**AIM OF THE EXERCISE**
Each line of the data must reappear exactly in your answer, with no images included.

**Dataset excerpts**
**********
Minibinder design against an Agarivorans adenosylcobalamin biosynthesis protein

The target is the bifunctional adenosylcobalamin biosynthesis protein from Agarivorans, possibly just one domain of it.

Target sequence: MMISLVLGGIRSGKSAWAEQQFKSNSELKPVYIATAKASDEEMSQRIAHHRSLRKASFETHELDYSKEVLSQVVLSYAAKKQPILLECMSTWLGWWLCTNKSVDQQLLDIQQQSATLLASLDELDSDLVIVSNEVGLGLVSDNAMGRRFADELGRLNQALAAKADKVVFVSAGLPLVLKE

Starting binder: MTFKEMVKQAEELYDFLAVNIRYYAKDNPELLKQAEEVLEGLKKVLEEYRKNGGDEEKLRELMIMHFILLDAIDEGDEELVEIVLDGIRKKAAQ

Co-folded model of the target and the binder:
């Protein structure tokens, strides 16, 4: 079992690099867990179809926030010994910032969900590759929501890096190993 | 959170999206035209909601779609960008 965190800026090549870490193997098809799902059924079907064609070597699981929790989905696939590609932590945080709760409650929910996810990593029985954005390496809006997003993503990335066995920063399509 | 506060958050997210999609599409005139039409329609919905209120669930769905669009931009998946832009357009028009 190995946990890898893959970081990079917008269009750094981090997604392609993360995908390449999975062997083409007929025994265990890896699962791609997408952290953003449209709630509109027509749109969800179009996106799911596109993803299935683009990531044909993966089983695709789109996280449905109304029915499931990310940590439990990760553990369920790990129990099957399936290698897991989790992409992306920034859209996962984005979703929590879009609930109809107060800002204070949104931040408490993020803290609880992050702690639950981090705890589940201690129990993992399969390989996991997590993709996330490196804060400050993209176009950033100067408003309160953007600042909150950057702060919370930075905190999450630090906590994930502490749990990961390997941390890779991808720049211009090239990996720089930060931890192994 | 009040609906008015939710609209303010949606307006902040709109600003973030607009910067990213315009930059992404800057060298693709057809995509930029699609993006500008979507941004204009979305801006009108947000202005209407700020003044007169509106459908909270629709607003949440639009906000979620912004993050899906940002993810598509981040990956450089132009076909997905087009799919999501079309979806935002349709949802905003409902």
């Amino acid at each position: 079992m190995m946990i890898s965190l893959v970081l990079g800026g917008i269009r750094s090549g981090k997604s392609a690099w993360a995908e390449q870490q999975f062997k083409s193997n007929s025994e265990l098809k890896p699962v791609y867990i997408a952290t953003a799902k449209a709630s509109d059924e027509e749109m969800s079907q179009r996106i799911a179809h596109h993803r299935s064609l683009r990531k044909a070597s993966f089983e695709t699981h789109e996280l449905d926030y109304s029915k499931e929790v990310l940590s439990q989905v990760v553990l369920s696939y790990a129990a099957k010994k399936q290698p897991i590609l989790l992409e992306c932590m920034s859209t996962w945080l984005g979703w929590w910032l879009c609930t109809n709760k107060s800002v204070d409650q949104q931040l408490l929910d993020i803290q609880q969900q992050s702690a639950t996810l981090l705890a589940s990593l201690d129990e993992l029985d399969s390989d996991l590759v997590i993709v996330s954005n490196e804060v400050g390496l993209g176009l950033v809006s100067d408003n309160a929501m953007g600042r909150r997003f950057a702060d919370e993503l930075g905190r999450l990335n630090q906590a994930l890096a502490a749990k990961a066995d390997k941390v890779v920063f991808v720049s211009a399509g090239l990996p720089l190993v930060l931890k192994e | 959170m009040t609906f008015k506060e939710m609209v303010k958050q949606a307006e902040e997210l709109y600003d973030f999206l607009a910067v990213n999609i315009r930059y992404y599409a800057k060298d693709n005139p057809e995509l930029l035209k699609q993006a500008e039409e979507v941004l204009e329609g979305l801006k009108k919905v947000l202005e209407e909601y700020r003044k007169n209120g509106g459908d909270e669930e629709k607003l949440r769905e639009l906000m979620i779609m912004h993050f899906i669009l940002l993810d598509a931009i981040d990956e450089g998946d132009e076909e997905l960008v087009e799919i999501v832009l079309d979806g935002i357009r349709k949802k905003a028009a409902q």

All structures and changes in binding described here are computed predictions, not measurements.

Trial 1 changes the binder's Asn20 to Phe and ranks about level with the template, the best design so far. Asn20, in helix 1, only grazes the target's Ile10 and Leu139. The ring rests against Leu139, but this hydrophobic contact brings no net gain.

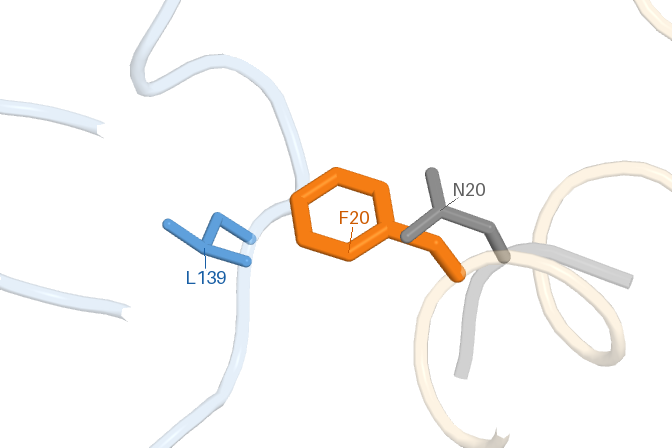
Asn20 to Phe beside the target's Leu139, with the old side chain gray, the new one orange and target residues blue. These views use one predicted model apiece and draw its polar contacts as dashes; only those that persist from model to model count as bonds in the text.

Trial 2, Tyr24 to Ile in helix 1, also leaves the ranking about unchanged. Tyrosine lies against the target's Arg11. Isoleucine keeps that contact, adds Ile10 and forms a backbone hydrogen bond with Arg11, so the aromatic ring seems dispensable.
**********
**WRITTEN RESPONSE**
Minibinder design against an Agarivorans adenosylcobalamin biosynthesis protein

The target is the bifunctional adenosylcobalamin biosynthesis protein from Agarivorans, possibly just one domain of it.

Target sequence: MMISLVLGGIRSGKSAWAEQQFKSNSELKPVYIATAKASDEEMSQRIAHHRSLRKASFETHELDYSKEVLSQVVLSYAAKKQPILLECMSTWLGWWLCTNKSVDQQLLDIQQQSATLLASLDELDSDLVIVSNEVGLGLVSDNAMGRRFADELGRLNQALAAKADKVVFVSAGLPLVLKE

Starting binder: MTFKEMVKQAEELYDFLAVNIRYYAKDNPELLKQAEEVLEGLKKVLEEYRKNGGDEEKLRELMIMHFILLDAIDEGDEELVEIVLDGIRKKAAQ

Co-folded model of the target and the binder:
């Protein structure tokens, strides 16, 4: 079992690099867990179809926030010994910032969900590759929501890096190993 | 959170999206035209909601779609960008 965190800026090549870490193997098809799902059924079907064609070597699981929790989905696939590609932590945080709760409650929910996810990593029985954005390496809006997003993503990335066995920063399509 | 506060958050997210999609599409005139039409329609919905209120669930769905669009931009998946832009357009028009 190995946990890898893959970081990079917008269009750094981090997604392609993360995908390449999975062997083409007929025994265990890896699962791609997408952290953003449209709630509109027509749109969800179009996106799911596109993803299935683009990531044909993966089983695709789109996280449905109304029915499931990310940590439990990760553990369920790990129990099957399936290698897991989790992409992306920034859209996962984005979703929590879009609930109809107060800002204070949104931040408490993020803290609880992050702690639950981090705890589940201690129990993992399969390989996991997590993709996330490196804060400050993209176009950033100067408003309160953007600042909150950057702060919370930075905190999450630090906590994930502490749990990961390997941390890779991808720049211009090239990996720089930060931890192994 | 009040609906008015939710609209303010949606307006902040709109600003973030607009910067990213315009930059992404800057060298693709057809995509930029699609993006500008979507941004204009979305801006009108947000202005209407700020003044007169509106459908909270629709607003949440639009906000979620912004993050899906940002993810598509981040990956450089132009076909997905087009799919999501079309979806935002349709949802905003409902």
């Amino acid at each position: 079992m190995m946990i890898s965190l893959v970081l990079g800026g917008i269009r750094s090549g981090k997604s392609a690099w993360a995908e390449q870490q999975f062997k083409s193997n007929s025994e265990l098809k890896p699962v791609y867990i997408a952290t953003a799902k449209a709630s509109d059924e027509e749109m969800s079907q179009r996106i799911a179809h596109h993803r299935s064609l683009r990531k044909a070597s993966f089983e695709t699981h789109e996280l449905d926030y109304s029915k499931e929790v990310l940590s439990q989905v990760v553990l369920s696939y790990a129990a099957k010994k399936q290698p897991i590609l989790l992409e992306c932590m920034s859209t996962w945080l984005g979703w929590w910032l879009c609930t109809n709760k107060s800002v204070d409650q949104q931040l408490l929910d993020i803290q609880q969900q992050s702690a639950t996810l981090l705890a589940s990593l201690d129990e993992l029985d399969s390989d996991l590759v997590i993709v996330s954005n490196e804060v400050g390496l993209g176009l950033v809006s100067d408003n309160a929501m953007g600042r909150r997003f950057a702060d919370e993503l930075g905190r999450l990335n630090q906590a994930l890096a502490a749990k990961a066995d390997k941390v890779v920063f991808v720049s211009a399509g090239l990996p720089l190993v930060l931890k192994e | 959170m009040t609906f008015k506060e939710m609209v303010k958050q949606a307006e902040e997210l709109y600003d973030f999206l607009a910067v990213n999609i315009r930059y992404y599409a800057k060298d693709n005139p057809e995509l930029l035209k699609q993006a500008e039409e979507v941004l204009e329609g979305l801006k009108k919905v947000l202005e209407e909601y700020r003044k007169n209120g509106g459908d909270e669930e629709k607003l949440r769905e639009l906000m979620i779609m912004h993050f899906i669009l940002l993810d598509a931009i981040d990956e450089g998946d132009e076909e997905l960008v087009e799919i999501v832009l079309d979806g935002i357009r349709k949802k905003a028009a409902q």

All structures and changes in binding described here are computed predictions, not measurements.

Trial 1 changes the binder's Asn20 to Phe and ranks about level with the template, the best design so far. Asn20, in helix 1, only grazes the target's Ile10 and Leu139. The ring rests against Leu139, but this hydrophobic contact brings no net gain.

Asn20 to Phe beside the target's Leu139, with the old side chain gray, the new one orange and target residues blue. These views use one predicted model apiece and draw its polar contacts as dashes; only those that persist from model to model count as bonds in the text.

Trial 2, Tyr24 to Ile in helix 1, also leaves the ranking about unchanged. Tyrosine lies against the target's Arg11. Isoleucine keeps that contact, adds Ile10 and forms a backbone hydrogen bond with Arg11, so the aromatic ring seems dispensable.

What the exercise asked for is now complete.